Write out all of the records below precisely as given, omitting the images.

══ Material to process

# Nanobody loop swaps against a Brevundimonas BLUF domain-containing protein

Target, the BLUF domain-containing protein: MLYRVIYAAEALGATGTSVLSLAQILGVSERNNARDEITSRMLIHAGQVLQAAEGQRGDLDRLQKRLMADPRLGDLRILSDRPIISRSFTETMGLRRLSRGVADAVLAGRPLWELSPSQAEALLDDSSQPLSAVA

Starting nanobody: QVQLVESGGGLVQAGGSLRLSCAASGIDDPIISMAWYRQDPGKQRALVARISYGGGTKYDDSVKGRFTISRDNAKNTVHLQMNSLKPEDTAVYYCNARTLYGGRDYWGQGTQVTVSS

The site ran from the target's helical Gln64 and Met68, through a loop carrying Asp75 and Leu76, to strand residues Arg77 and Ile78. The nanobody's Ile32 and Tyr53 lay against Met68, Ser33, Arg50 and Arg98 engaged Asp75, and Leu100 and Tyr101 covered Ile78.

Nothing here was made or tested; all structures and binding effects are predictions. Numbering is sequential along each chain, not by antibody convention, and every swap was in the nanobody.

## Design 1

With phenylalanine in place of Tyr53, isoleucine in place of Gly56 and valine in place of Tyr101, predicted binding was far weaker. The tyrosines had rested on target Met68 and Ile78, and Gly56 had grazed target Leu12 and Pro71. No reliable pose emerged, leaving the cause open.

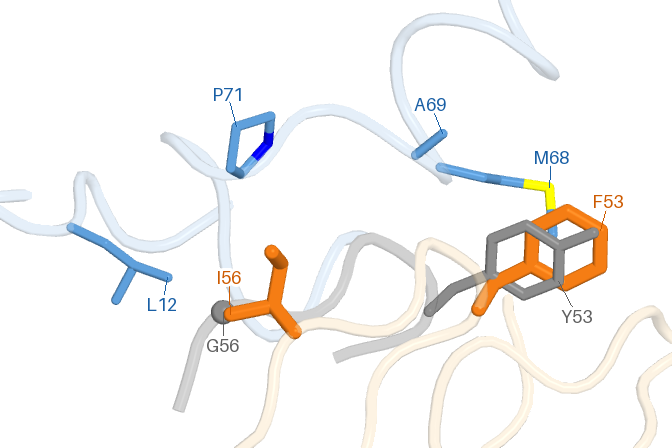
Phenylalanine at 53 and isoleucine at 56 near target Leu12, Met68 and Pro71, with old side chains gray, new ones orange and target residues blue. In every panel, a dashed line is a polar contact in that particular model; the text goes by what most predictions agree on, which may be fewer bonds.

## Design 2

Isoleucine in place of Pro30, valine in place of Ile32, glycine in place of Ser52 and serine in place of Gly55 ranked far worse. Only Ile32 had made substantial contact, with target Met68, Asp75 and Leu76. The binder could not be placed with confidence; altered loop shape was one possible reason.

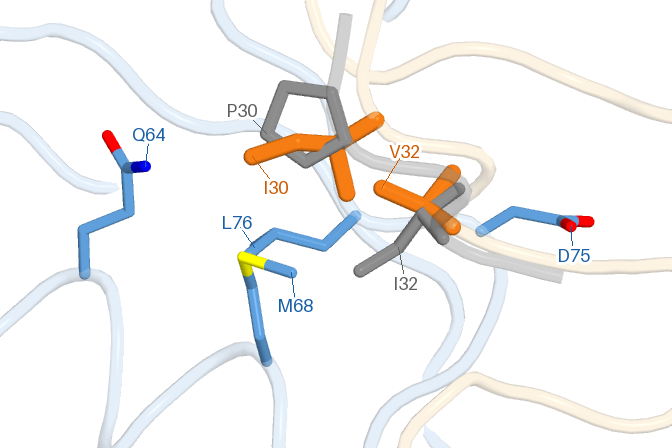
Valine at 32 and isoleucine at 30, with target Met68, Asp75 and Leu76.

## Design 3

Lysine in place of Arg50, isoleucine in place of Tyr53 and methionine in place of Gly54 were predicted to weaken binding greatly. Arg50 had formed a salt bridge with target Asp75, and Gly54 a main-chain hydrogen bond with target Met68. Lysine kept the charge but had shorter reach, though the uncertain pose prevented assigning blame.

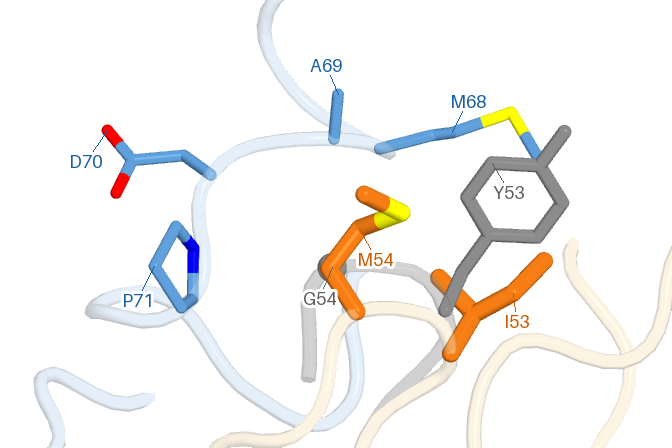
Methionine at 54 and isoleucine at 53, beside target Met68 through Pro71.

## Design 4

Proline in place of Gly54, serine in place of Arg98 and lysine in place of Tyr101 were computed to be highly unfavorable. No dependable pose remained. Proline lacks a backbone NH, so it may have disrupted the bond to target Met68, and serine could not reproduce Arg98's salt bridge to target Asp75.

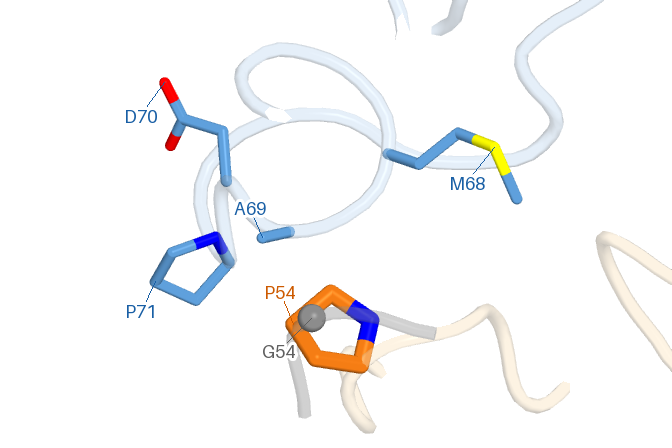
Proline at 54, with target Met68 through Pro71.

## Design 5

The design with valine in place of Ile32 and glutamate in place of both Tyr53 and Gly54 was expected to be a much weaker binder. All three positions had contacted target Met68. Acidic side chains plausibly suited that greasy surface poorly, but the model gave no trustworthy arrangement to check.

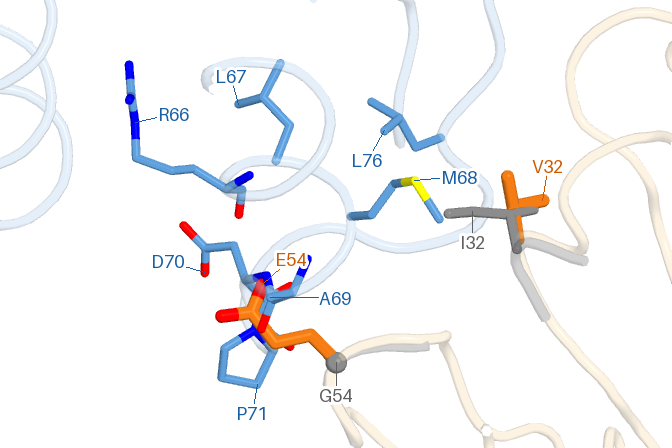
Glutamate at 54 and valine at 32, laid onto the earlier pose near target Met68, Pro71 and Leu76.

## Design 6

════

# Solution for this problem
# Nanobody loop swaps against a Brevundimonas BLUF domain-containing protein

Target, the BLUF domain-containing protein: MLYRVIYAAEALGATGTSVLSLAQILGVSERNNARDEITSRMLIHAGQVLQAAEGQRGDLDRLQKRLMADPRLGDLRILSDRPIISRSFTETMGLRRLSRGVADAVLAGRPLWELSPSQAEALLDDSSQPLSAVA

Starting nanobody: QVQLVESGGGLVQAGGSLRLSCAASGIDDPIISMAWYRQDPGKQRALVARISYGGGTKYDDSVKGRFTISRDNAKNTVHLQMNSLKPEDTAVYYCNARTLYGGRDYWGQGTQVTVSS

The site ran from the target's helical Gln64 and Met68, through a loop carrying Asp75 and Leu76, to strand residues Arg77 and Ile78. The nanobody's Ile32 and Tyr53 lay against Met68, Ser33, Arg50 and Arg98 engaged Asp75, and Leu100 and Tyr101 covered Ile78.

Nothing here was made or tested; all structures and binding effects are predictions. Numbering is sequential along each chain, not by antibody convention, and every swap was in the nanobody.

## Design 1

With phenylalanine in place of Tyr53, isoleucine in place of Gly56 and valine in place of Tyr101, predicted binding was far weaker. The tyrosines had rested on target Met68 and Ile78, and Gly56 had grazed target Leu12 and Pro71. No reliable pose emerged, leaving the cause open.

Phenylalanine at 53 and isoleucine at 56 near target Leu12, Met68 and Pro71, with old side chains gray, new ones orange and target residues blue. In every panel, a dashed line is a polar contact in that particular model; the text goes by what most predictions agree on, which may be fewer bonds.

## Design 2

Isoleucine in place of Pro30, valine in place of Ile32, glycine in place of Ser52 and serine in place of Gly55 ranked far worse. Only Ile32 had made substantial contact, with target Met68, Asp75 and Leu76. The binder could not be placed with confidence; altered loop shape was one possible reason.

Valine at 32 and isoleucine at 30, with target Met68, Asp75 and Leu76.

## Design 3

Lysine in place of Arg50, isoleucine in place of Tyr53 and methionine in place of Gly54 were predicted to weaken binding greatly. Arg50 had formed a salt bridge with target Asp75, and Gly54 a main-chain hydrogen bond with target Met68. Lysine kept the charge but had shorter reach, though the uncertain pose prevented assigning blame.

Methionine at 54 and isoleucine at 53, beside target Met68 through Pro71.

## Design 4

Proline in place of Gly54, serine in place of Arg98 and lysine in place of Tyr101 were computed to be highly unfavorable. No dependable pose remained. Proline lacks a backbone NH, so it may have disrupted the bond to target Met68, and serine could not reproduce Arg98's salt bridge to target Asp75.

Proline at 54, with target Met68 through Pro71.

## Design 5

The design with valine in place of Ile32 and glutamate in place of both Tyr53 and Gly54 was expected to be a much weaker binder. All three positions had contacted target Met68. Acidic side chains plausibly suited that greasy surface poorly, but the model gave no trustworthy arrangement to check.

Glutamate at 54 and valine at 32, laid onto the earlier pose near target Met68, Pro71 and Leu76.

## Design 6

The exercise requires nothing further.